Even though PSH is a self-limiting condition, a subset of patients will suffer from potentially life-threatening neurological consequences.  Such a patient needs urgent referral to an anaesthesiologist, neurologist, and special radiological investigations for definitive diagnosis and treatment.  Awareness needs to be there amongst obstetricians regarding PSH to avoid medicolegal problems and patients also are to be educated about red flag symptoms once they develop PSH. This article reviews the pathophysiology, clinical picture, and management of PSH with special considerations during the postpartum period.

Keywords: Anaesthetic techniques, epidural; Anaesthetic techniques, spinal; Complications, post-spinal headache; Headache, postpartum period; Treatment, post-spinal headache; Obstetric analgesia, anaesthesia.

Audience Take Away:

  • Obstetricians will be able to diagnose post spinal headache and other headaches which might be more serious. They can reassure the mother and initiate treatment and refer the patient to anaesthesiologist. If they come across atypical headaches, they will immediately advice radiological investigations and refer the patient to neurologist. This is of importance when the patient is discharged from hospital and patient reports to obstetrician for headache.
  • Most of the obstetricians treat post spinal headache  without referring the patient to anaesthesiologist. Delay in treatment may increase morbidity and mortality at times. This lecture would create awareness about pathphysiology, diagnosis, treatment and complications of post spinal headache. Obstetricians will also be aware that all headaches after spinal anaesthesia are not post spinal headaches. This will be useful obstetric Anaesthesiologists and nurses.
  • After this lecture the obstreticians will be able to diagnose the postspinal headache and will start proper treatment and refer all such patients to anaesthesiologists. They will know about red flags in patient with post spinal headache and avoid morbidity and mortality during puerperal period.
  • Obstetricians will be made aware that every case of post spinal headache must be referred to the anaesthesiologist and  be able to advice epidural blood patch or sphenopalatine ganglion block for moderate to severe degree of post spinal headache. They would advice radiological investigations when atypical headache is suspected and timely refer the patient to neurologist. This may be life saving at times.
  • The knowledge about post spinal headache is essential to obstetricians, as the mother may develop headache after discharge and report to obstetrician. Obstetrician should be able to diagnose is it a post spinal headache or headache due to some other serious condition like cerebral venous thrombosis or meningitis etc.

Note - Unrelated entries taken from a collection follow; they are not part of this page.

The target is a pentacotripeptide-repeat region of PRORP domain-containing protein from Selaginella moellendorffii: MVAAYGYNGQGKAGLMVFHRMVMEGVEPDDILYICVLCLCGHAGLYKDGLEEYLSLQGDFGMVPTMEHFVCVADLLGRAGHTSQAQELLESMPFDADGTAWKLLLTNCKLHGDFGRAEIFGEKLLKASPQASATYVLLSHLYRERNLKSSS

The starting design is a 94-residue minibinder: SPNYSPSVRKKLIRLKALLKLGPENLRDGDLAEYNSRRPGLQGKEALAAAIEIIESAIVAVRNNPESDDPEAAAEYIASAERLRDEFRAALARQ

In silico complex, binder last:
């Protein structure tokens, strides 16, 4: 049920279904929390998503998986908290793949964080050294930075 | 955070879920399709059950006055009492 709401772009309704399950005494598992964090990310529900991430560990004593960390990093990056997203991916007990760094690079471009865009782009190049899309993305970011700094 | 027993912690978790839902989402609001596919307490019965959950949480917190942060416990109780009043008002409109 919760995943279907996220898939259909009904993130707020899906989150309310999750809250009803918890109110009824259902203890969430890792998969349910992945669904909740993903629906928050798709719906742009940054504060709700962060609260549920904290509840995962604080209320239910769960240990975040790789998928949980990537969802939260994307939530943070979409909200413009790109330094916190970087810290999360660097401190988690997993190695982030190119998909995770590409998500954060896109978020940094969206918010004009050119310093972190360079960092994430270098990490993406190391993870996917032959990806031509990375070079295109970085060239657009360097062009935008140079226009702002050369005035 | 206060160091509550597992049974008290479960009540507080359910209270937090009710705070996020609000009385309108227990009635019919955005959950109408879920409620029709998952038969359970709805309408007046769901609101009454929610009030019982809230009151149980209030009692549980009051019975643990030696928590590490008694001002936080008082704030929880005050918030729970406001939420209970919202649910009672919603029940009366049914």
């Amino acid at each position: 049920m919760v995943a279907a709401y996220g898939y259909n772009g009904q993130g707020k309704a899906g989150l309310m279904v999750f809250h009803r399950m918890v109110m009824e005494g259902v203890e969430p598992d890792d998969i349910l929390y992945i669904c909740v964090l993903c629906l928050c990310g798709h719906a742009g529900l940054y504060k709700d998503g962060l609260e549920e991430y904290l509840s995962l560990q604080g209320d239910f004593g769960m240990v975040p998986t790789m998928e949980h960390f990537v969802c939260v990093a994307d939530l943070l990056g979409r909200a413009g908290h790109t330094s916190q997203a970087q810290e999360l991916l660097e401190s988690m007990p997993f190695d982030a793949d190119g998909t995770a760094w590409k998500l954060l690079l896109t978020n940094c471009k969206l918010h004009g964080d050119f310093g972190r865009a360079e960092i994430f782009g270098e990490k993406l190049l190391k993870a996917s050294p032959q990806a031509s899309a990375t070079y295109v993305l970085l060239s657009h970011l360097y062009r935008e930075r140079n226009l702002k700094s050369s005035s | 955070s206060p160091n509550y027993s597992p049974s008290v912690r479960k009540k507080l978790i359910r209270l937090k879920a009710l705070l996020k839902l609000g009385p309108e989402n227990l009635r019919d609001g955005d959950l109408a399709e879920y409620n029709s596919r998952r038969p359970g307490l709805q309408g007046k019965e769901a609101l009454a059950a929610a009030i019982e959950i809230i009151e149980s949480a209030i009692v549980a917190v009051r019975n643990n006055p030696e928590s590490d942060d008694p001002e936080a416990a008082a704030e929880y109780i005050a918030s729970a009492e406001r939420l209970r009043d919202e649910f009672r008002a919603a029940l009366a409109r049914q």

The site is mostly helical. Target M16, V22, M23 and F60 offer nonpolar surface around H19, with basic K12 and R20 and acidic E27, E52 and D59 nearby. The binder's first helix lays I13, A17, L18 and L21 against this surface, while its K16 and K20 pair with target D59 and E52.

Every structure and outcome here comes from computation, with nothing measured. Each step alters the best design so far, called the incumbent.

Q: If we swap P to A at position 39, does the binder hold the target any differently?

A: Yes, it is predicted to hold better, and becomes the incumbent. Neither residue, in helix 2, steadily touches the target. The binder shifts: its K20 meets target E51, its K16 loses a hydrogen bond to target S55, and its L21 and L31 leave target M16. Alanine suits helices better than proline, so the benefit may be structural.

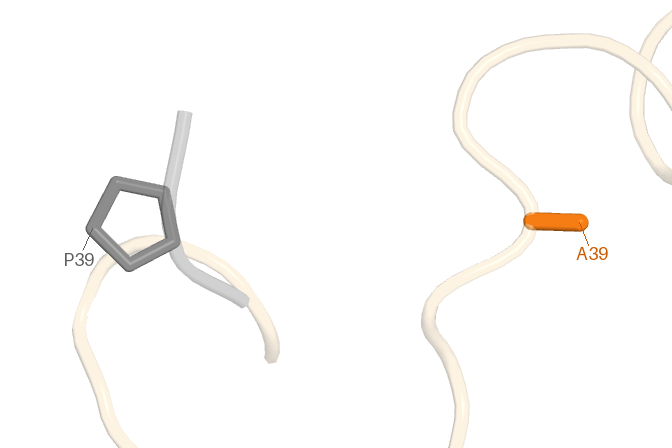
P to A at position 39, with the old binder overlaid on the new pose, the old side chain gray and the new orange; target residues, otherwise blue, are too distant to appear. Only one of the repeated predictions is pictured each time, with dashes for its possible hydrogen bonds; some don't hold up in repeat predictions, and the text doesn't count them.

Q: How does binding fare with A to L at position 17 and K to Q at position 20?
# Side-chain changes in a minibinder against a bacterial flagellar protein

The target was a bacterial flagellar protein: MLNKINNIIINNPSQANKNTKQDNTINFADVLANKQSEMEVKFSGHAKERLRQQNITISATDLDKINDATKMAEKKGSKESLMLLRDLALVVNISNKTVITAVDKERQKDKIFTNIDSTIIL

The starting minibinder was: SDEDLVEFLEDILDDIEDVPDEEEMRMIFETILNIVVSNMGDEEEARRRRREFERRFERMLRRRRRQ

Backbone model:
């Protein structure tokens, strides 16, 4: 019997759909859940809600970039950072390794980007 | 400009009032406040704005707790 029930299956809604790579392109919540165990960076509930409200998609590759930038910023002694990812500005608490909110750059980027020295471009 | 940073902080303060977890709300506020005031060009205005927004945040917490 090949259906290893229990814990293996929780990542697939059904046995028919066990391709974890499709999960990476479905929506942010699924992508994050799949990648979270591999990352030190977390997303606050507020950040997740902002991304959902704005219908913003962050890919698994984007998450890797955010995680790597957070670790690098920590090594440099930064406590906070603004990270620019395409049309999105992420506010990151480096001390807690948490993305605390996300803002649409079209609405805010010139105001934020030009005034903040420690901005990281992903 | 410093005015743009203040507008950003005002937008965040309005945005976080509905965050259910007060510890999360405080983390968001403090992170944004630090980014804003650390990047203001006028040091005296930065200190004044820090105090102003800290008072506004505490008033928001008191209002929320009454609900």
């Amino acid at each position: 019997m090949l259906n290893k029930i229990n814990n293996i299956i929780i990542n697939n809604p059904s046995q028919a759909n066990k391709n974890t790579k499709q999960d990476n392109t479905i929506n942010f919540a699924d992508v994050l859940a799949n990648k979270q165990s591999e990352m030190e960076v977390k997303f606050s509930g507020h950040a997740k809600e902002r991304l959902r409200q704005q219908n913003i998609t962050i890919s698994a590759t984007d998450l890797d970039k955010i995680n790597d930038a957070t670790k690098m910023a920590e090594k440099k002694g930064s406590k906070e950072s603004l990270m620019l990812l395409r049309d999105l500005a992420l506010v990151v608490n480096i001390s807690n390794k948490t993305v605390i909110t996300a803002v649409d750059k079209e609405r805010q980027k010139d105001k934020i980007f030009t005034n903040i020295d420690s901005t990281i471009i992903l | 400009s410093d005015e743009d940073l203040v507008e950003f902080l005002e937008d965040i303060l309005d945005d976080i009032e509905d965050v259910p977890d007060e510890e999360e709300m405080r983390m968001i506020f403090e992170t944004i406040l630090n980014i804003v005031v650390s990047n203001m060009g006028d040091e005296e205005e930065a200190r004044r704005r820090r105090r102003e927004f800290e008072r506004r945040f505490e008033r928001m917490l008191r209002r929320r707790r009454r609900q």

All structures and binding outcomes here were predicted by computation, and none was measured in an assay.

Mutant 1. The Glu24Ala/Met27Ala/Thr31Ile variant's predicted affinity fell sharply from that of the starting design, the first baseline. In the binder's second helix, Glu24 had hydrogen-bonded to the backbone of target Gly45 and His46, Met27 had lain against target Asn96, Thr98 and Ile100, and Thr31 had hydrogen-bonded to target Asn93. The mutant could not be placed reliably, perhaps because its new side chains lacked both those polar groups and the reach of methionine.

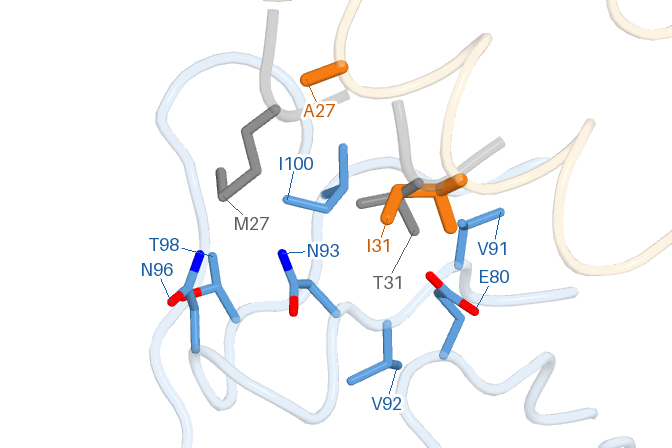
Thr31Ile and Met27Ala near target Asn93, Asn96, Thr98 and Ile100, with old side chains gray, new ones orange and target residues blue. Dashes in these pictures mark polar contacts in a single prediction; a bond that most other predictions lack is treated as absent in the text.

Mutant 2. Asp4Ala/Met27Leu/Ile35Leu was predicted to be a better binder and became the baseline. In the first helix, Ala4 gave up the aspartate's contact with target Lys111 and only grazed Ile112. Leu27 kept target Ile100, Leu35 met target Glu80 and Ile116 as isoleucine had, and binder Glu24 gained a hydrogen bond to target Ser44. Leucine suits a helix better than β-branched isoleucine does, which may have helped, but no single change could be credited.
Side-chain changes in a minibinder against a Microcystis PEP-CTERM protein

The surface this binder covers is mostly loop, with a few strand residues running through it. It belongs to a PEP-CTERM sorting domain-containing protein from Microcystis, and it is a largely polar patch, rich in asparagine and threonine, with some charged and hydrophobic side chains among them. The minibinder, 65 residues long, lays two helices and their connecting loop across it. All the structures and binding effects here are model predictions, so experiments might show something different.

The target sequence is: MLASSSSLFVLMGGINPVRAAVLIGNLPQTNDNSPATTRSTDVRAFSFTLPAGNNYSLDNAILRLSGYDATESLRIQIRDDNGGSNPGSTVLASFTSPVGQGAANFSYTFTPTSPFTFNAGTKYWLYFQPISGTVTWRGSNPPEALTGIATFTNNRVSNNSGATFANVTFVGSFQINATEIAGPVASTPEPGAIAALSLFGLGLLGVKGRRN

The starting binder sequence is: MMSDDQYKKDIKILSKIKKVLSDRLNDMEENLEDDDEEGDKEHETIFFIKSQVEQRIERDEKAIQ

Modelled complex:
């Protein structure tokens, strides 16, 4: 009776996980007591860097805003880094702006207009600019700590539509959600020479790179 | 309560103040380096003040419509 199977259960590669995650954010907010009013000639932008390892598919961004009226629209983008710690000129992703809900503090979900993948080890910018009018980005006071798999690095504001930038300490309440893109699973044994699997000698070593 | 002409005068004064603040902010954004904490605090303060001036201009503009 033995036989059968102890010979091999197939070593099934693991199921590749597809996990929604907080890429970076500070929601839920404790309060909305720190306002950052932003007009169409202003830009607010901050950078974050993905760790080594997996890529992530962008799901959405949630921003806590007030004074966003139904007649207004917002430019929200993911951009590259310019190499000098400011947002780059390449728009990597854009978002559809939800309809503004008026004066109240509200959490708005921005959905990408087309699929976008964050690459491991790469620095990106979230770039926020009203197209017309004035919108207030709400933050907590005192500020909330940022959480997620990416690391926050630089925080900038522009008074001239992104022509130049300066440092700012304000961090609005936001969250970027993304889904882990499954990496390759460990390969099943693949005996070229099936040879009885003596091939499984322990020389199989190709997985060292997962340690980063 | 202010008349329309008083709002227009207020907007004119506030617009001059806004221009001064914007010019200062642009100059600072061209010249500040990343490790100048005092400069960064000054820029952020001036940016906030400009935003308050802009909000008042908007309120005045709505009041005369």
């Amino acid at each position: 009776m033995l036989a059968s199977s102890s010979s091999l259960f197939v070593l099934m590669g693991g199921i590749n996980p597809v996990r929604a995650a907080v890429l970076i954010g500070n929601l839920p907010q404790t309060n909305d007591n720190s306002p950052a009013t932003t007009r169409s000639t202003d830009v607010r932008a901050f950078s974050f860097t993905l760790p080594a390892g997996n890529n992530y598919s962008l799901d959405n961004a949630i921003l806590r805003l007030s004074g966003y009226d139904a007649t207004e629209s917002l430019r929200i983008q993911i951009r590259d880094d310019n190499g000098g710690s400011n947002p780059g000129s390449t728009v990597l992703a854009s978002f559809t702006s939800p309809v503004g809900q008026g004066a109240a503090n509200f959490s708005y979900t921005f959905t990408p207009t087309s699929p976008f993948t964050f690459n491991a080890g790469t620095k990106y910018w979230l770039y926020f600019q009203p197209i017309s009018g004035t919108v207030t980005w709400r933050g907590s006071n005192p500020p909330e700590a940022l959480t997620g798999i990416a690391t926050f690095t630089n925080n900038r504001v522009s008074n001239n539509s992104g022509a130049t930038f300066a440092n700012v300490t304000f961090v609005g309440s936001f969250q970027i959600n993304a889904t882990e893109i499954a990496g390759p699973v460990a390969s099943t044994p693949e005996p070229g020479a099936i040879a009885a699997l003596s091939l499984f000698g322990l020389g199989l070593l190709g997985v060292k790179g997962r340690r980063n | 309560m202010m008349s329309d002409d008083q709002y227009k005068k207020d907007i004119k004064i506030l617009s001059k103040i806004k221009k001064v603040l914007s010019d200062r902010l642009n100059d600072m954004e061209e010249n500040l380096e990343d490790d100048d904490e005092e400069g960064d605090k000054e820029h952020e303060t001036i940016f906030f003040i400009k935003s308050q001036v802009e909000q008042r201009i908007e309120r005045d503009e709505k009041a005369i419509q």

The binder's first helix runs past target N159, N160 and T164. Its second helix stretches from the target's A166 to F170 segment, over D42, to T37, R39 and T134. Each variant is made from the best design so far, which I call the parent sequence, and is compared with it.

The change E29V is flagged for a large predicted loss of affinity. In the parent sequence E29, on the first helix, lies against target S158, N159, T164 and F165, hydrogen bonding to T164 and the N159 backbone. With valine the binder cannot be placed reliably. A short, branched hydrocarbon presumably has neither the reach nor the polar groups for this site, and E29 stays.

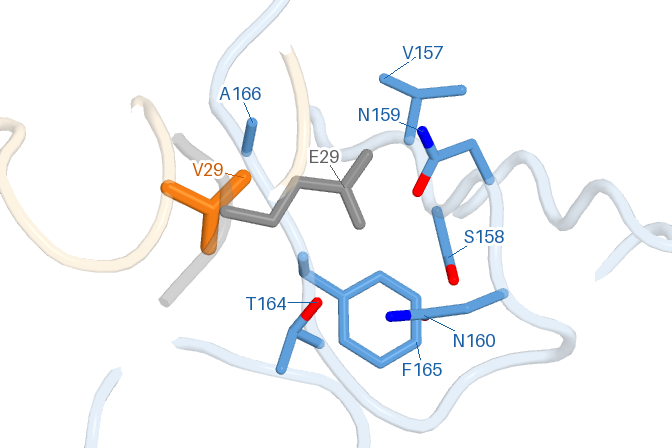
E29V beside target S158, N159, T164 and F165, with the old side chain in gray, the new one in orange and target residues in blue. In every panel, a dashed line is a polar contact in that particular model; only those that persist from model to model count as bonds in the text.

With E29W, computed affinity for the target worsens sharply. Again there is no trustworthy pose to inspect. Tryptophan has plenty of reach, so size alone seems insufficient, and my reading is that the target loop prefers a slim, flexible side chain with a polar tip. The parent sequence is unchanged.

Timely detection and referral can be life saving to avoid medicolegal issues.

Biography:

Dr. Sadhana Kulkarni graduated (1975) and post graduated (1978) at Marathawada University, Aurangabad , India. She then joined as lecturer and was professor for 10 years at Government Medical College Aurangabad. She has 42 years teaching experience in Anesthesiology, 6 years experience in Emergency Medicine and Skill Development Unit. At present she is working as Professor Emeritus in Emergency Medicine at MGM Medical College Aurangabad. She is a PhD teacher of MUHS, Nashik University.  She has published more than 80 Publications in national and international journals. She received national awards for public awareness in Anaestheiology. Her special areas of interest are Obstetric Anaesthesia, Emergency Medicine, Simulations in Medical Education.